◆ **Data extract**:
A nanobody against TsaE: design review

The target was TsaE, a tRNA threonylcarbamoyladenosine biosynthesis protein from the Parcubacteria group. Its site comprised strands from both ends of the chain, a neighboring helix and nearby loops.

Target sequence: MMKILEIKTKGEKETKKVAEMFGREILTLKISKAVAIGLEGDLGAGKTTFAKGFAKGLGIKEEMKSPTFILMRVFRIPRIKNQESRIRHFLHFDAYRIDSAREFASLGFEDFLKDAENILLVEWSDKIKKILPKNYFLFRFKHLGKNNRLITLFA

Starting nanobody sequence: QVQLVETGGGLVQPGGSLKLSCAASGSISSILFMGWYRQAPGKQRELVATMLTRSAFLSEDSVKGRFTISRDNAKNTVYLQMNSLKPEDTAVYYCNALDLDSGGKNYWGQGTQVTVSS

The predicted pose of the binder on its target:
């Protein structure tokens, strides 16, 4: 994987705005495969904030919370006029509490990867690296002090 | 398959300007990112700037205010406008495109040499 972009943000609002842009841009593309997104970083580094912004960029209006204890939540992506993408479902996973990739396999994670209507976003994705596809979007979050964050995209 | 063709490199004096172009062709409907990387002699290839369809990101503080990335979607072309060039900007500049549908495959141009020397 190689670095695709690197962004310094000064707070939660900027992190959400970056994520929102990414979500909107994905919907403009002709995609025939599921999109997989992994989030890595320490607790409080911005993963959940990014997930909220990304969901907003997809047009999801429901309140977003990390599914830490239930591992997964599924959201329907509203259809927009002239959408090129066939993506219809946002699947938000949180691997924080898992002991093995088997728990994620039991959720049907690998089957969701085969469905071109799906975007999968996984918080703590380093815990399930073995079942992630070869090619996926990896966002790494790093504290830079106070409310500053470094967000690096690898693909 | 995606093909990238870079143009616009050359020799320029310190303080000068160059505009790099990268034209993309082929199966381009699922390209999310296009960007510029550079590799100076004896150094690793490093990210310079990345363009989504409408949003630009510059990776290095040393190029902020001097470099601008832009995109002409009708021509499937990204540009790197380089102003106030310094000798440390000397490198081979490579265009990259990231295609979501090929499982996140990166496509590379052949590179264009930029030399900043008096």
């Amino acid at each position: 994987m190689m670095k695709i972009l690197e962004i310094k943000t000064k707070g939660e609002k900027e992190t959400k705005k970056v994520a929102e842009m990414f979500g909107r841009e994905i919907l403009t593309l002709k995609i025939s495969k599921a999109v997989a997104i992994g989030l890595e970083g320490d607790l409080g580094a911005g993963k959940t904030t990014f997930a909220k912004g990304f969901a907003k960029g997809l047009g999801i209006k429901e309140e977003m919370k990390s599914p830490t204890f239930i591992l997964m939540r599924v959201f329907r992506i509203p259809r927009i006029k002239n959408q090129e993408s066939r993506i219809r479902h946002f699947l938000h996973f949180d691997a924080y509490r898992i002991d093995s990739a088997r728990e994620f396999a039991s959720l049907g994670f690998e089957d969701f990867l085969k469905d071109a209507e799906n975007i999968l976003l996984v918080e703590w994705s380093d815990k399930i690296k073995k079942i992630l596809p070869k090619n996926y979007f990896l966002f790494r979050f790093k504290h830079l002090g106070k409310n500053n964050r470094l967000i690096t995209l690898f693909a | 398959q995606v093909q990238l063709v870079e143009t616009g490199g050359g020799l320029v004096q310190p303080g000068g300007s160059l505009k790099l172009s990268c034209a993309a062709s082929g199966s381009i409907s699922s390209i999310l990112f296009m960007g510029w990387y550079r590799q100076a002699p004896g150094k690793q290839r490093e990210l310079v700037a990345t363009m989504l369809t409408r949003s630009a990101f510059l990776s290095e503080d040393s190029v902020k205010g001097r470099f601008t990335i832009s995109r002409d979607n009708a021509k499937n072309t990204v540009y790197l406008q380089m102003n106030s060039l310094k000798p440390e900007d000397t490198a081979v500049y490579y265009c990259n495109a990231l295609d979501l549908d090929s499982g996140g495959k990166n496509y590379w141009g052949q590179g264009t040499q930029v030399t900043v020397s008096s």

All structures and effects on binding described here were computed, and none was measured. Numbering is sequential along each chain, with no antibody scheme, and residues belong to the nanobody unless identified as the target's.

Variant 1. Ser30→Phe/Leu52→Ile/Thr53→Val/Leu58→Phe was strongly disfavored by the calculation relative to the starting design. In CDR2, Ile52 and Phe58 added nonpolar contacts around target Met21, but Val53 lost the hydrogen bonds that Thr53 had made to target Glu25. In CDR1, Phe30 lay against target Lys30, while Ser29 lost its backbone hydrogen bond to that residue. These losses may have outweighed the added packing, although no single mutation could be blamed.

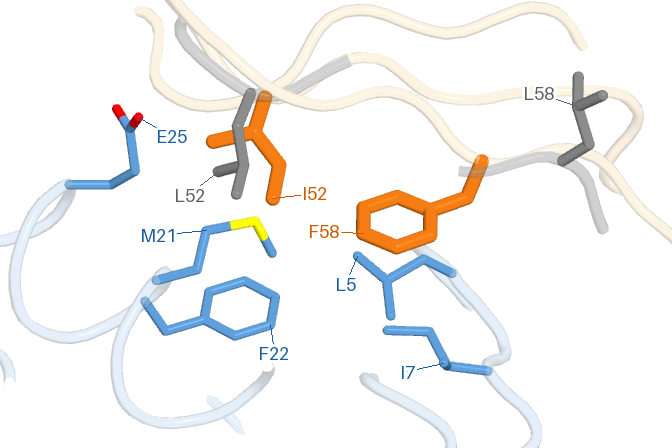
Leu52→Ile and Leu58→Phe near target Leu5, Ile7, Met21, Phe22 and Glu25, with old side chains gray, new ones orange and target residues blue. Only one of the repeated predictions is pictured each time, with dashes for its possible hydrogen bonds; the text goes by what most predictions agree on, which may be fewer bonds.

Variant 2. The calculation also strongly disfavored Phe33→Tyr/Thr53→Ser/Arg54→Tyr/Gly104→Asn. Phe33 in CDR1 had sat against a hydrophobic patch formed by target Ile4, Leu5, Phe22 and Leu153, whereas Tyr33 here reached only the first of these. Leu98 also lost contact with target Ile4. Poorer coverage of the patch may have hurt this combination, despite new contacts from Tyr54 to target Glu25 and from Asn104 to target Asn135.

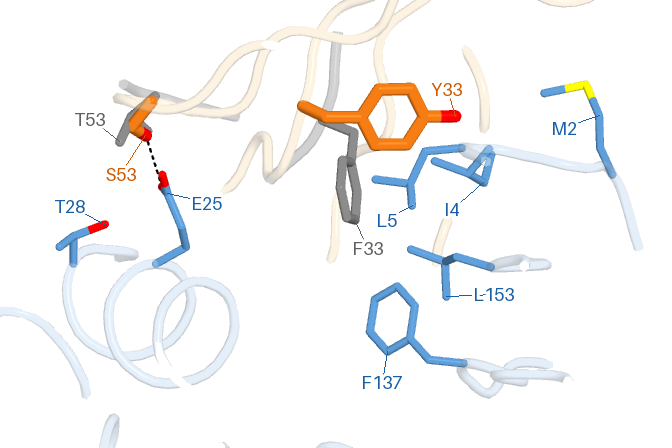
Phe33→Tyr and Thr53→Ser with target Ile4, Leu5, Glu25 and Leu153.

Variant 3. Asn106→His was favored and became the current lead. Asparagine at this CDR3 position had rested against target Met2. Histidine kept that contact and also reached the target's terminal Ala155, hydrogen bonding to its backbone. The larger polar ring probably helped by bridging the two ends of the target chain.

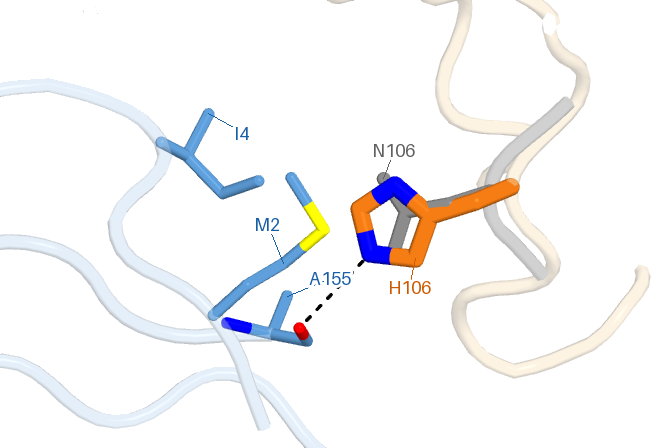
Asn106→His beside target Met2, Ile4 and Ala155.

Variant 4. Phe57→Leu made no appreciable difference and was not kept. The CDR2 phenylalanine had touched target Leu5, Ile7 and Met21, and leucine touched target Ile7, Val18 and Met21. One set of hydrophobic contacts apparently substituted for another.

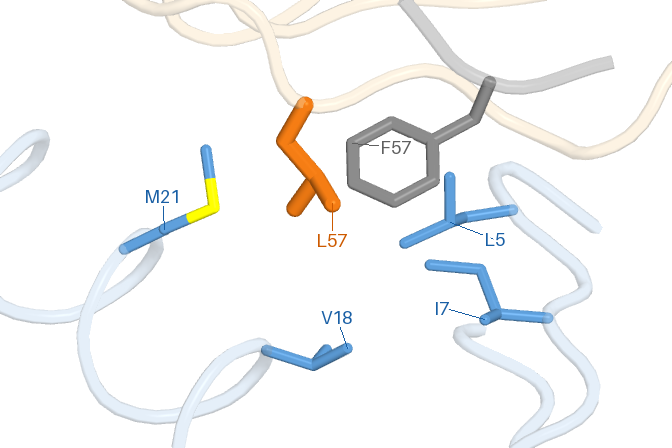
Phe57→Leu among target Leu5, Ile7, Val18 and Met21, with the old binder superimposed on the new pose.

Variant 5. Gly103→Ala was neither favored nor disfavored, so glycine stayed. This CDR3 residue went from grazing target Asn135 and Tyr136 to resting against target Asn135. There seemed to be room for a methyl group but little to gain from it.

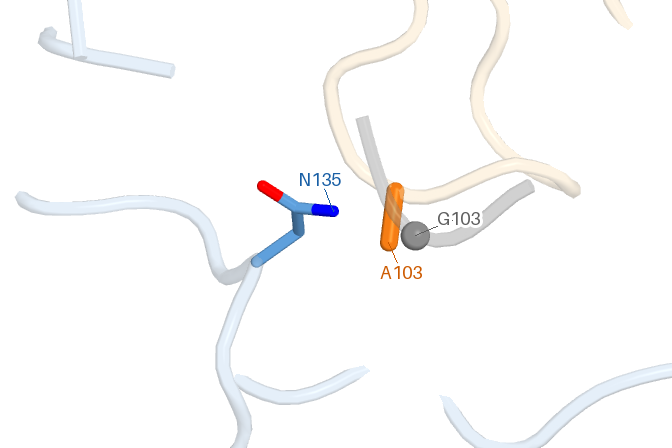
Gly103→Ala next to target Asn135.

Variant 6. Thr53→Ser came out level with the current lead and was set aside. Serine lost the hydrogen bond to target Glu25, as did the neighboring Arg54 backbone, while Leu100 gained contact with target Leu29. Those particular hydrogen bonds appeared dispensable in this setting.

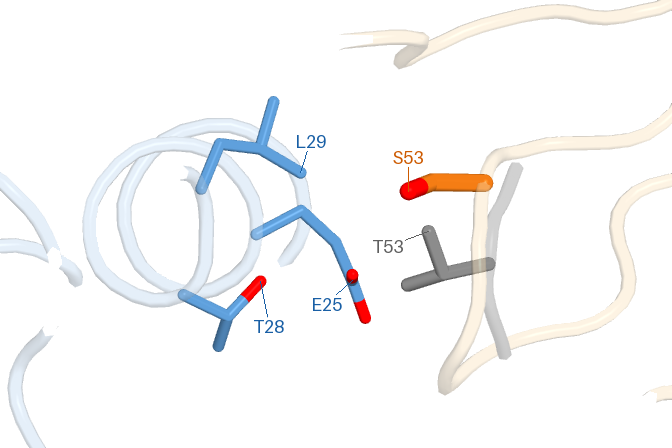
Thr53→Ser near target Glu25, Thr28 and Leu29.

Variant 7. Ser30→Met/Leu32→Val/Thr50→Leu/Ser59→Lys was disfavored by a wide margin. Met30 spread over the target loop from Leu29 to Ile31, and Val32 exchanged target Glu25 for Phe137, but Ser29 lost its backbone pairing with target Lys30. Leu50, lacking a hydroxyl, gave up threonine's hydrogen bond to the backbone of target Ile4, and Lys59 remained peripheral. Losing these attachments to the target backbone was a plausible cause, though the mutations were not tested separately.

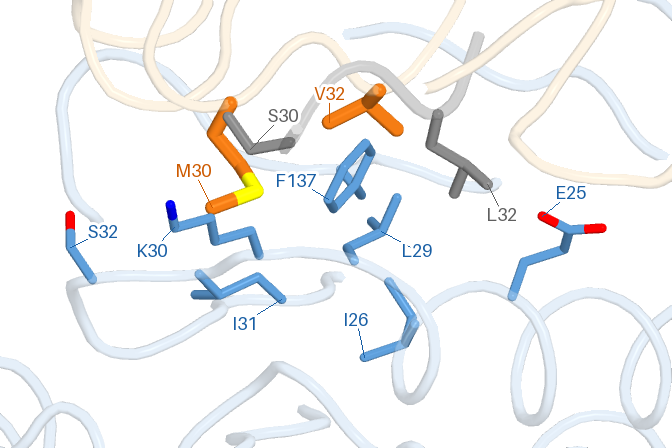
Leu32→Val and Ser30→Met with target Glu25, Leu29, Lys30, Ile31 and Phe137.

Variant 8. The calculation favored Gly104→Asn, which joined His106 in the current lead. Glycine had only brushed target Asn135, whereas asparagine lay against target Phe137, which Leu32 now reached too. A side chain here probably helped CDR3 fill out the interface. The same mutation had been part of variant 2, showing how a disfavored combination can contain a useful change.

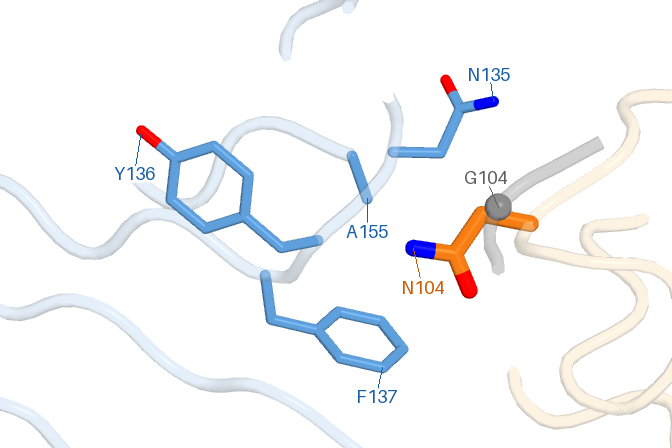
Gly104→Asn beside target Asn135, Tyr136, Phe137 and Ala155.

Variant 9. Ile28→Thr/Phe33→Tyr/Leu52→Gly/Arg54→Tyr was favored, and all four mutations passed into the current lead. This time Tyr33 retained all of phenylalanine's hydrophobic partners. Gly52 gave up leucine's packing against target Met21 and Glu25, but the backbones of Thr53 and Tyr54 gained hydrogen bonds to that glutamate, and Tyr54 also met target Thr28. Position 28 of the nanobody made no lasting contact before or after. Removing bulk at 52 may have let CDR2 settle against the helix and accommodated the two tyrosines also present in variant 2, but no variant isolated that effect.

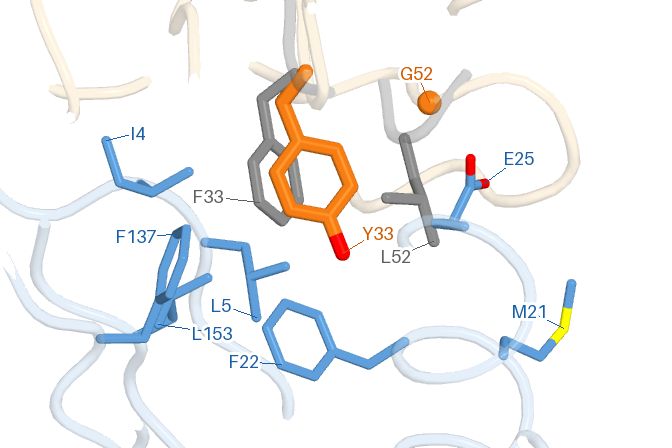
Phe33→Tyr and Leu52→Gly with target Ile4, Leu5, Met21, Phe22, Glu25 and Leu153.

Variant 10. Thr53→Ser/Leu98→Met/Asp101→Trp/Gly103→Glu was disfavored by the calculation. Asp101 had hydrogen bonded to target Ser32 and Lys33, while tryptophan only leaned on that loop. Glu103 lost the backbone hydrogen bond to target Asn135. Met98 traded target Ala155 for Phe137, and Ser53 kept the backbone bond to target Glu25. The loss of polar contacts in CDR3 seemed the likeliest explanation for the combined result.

◆ **What you need to do**: Output must consist only of the listing's lines from the first through the line with "The predicted pose", reproduced word for word.

◆ **Response area**:
A nanobody against TsaE: design review

The target was TsaE, a tRNA threonylcarbamoyladenosine biosynthesis protein from the Parcubacteria group. Its site comprised strands from both ends of the chain, a neighboring helix and nearby loops.

Target sequence: MMKILEIKTKGEKETKKVAEMFGREILTLKISKAVAIGLEGDLGAGKTTFAKGFAKGLGIKEEMKSPTFILMRVFRIPRIKNQESRIRHFLHFDAYRIDSAREFASLGFEDFLKDAENILLVEWSDKIKKILPKNYFLFRFKHLGKNNRLITLFA

Starting nanobody sequence: QVQLVETGGGLVQPGGSLKLSCAASGSISSILFMGWYRQAPGKQRELVATMLTRSAFLSEDSVKGRFTISRDNAKNTVYLQMNSLKPEDTAVYYCNALDLDSGGKNYWGQGTQVTVSS

The predicted pose of the binder on its target:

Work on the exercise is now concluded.